Hess's Law states that if a reaction can be expressed as a sum of two or more reactions, the ΔH for the overall reaction is equal to the sum of the ΔH values for the individual reactions.
Given the following information:
1) 2 NO(g) + 3/2 O2(g) = N2O5(s), H = -223.7 kJ
2) NO(g) + 1/2 O2(g) = NO2(g), H = -57.1 kJ
We need to manipulate the equations to match the overall equation, and then we can add the enthalpy changes together:
First, calculate the enthalpy change for the reverse of equation 2:
NO2(g) = NO(g) + 1/2 O2(g), H = +57.1 kJ
Next, multiply equation 2 by 2 to match the number of moles of NO2 in the overall equation:
2 NO2(g) = 2 NO(g) + O2(g)
Now we can add the enthalpy changes together:
2 NO2(g) + 1/2 O2(g) = N2O5(s)
(2 NO(g) + O2(g)) + (NO2(g) + 1/2 O2(g)) = N2O5(s)
2 NO(g) + O2(g) + NO2(g) + 1/2 O2(g) = N2O5(s)
The enthalpy change for the overall equation is the sum of the enthalpy changes for the individual reactions:
ΔH = (-223.7 kJ) + (+57.1 kJ) = -166.6 kJ
Therefore, the enthalpy change (H) for the overall equation is -166.6 kJ.
To calculate the enthalpy change (H) for the overall equation, you can use the concept of Hess's Law. According to Hess's Law, the overall enthalpy change of a reaction is equal to the sum of the enthalpy changes of the individual reactions involved.

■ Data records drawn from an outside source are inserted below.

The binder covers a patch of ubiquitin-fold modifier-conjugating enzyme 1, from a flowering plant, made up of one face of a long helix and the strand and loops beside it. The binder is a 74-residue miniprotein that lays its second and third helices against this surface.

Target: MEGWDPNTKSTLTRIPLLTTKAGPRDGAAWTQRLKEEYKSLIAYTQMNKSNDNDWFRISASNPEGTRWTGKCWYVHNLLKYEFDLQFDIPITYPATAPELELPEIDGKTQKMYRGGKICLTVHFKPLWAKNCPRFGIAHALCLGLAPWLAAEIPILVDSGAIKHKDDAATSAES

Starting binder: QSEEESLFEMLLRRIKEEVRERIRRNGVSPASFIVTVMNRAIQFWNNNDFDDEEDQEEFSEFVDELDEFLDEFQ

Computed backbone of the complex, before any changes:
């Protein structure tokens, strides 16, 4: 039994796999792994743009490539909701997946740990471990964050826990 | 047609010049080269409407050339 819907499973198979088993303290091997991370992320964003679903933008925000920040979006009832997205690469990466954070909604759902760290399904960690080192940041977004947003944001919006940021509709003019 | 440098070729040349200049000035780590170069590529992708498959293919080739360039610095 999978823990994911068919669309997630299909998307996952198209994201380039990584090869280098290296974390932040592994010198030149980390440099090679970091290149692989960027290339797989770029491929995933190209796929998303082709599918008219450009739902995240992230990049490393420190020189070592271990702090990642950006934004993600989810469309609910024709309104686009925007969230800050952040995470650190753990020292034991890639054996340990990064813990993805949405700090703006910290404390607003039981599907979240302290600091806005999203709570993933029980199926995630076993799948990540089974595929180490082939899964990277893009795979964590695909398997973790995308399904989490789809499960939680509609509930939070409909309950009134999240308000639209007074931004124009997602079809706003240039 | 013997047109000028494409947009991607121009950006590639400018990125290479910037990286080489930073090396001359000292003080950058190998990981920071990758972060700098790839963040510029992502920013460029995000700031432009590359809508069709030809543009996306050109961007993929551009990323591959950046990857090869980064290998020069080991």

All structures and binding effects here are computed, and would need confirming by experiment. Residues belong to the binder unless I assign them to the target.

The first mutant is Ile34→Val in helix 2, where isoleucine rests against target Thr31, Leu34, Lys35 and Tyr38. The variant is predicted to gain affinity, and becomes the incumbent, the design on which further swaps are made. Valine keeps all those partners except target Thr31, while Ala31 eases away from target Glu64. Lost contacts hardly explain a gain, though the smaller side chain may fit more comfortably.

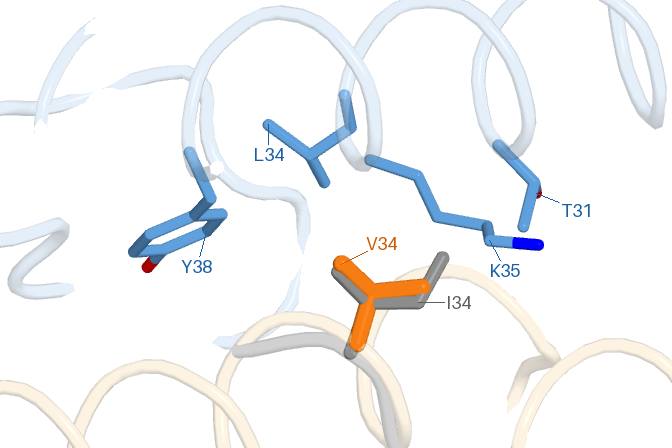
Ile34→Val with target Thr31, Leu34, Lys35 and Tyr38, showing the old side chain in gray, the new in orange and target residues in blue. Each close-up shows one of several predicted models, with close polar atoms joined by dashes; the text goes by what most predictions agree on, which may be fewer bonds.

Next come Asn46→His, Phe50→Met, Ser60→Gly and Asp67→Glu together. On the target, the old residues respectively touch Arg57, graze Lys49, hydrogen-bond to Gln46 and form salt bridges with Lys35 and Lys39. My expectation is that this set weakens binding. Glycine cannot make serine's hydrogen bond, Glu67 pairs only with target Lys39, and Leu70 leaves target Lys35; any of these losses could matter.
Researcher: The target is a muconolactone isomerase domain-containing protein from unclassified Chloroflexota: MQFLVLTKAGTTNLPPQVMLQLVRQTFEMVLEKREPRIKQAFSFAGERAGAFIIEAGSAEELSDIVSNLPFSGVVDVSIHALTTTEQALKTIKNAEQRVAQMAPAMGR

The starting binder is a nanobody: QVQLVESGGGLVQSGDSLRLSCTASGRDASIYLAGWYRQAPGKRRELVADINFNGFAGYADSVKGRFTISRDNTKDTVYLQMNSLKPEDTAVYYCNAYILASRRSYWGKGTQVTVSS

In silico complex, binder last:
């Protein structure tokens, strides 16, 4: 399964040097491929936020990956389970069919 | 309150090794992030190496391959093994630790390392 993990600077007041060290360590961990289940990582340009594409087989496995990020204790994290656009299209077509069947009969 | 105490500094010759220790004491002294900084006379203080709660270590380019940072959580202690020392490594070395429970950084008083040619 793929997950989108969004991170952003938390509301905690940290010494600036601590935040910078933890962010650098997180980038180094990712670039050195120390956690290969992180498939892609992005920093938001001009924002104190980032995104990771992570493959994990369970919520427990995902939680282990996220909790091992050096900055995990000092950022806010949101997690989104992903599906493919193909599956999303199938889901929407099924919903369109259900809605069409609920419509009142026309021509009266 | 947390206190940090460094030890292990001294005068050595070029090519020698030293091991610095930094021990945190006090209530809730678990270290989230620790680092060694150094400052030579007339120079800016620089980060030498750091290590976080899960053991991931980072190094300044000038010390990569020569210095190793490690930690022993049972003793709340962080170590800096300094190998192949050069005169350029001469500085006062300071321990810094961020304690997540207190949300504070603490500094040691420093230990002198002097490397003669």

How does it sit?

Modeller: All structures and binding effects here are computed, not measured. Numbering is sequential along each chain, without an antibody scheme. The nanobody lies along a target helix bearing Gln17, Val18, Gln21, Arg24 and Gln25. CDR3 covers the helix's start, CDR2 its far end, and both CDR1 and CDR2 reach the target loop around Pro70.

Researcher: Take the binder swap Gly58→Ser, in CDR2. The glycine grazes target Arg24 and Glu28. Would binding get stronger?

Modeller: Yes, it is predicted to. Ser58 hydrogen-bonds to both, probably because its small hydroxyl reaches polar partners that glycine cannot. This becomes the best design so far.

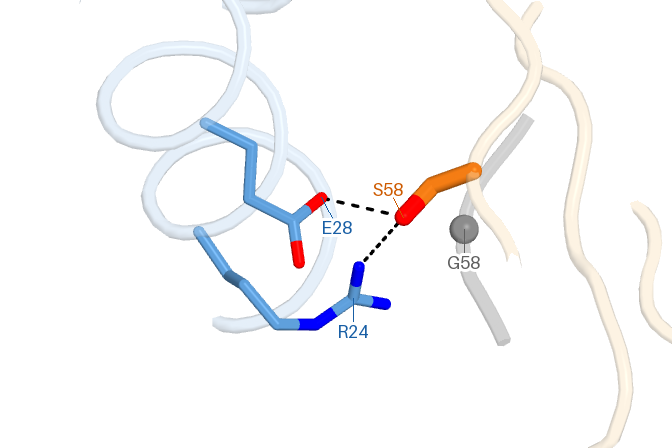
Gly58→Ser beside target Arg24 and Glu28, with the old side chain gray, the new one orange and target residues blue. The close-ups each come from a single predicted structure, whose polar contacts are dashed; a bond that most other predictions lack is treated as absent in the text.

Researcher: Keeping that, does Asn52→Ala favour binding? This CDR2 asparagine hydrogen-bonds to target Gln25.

In this case, we have three reactions:
1) 2 NO(g) + 3/2 O2(g) = N2O5(s), H = -223.7 kJ (Equation 1)
2) NO(g) + 1/2 O2(g) = NO2(g), H = -57.1 kJ (Equation 2)
3) 2 NO2(g) + 1/2 O2(g) = N2O5(s) (Overall Equation)
To find the enthalpy change for the overall equation, you need to manipulate equations 1 and 2 by multiplying or reversing them if necessary, so that their reactants and products match those in the overall equation.
Multiply Equation 1 by 2:
4 NO(g) + 3 O2(g) = 2 N2O5(s) (Equation 3)
Now, reverse Equation 2:
NO2(g) = NO(g) + 1/2 O2(g) (Equation 4)
Notice that Equation 4 now has the same reactants and products as Equation 3, but with opposite signs for the enthalpy change.
Add Equation 4 to Equation 3 to cancel out NO(g):
4 NO(g) + 3 O2(g) + NO2(g) = 2 N2O5(s) + NO(g) + 1/2 O2(g)
Simplifying the equation:
3 NO(g) + 3 O2(g) = 2 N2O5(s) + 1/2 O2(g)
This equation represents the overall equation, which means the enthalpy change (H) for the overall equation is the sum of the enthalpy changes of the individual reactions:
H(overall) = H(3 NO(g) + 3 O2(g) = 2 N2O5(s) + 1/2 O2(g))
Hence, to calculate H(overall), add the enthalpy changes for each reaction:
H(overall) = H(Equation 3) + H(Equation 4)
H(overall) = -223.7 kJ + (-57.1 kJ)
H(overall) = -280.8 kJ
Therefore, the enthalpy change (H) for the overall equation is -280.8 kJ.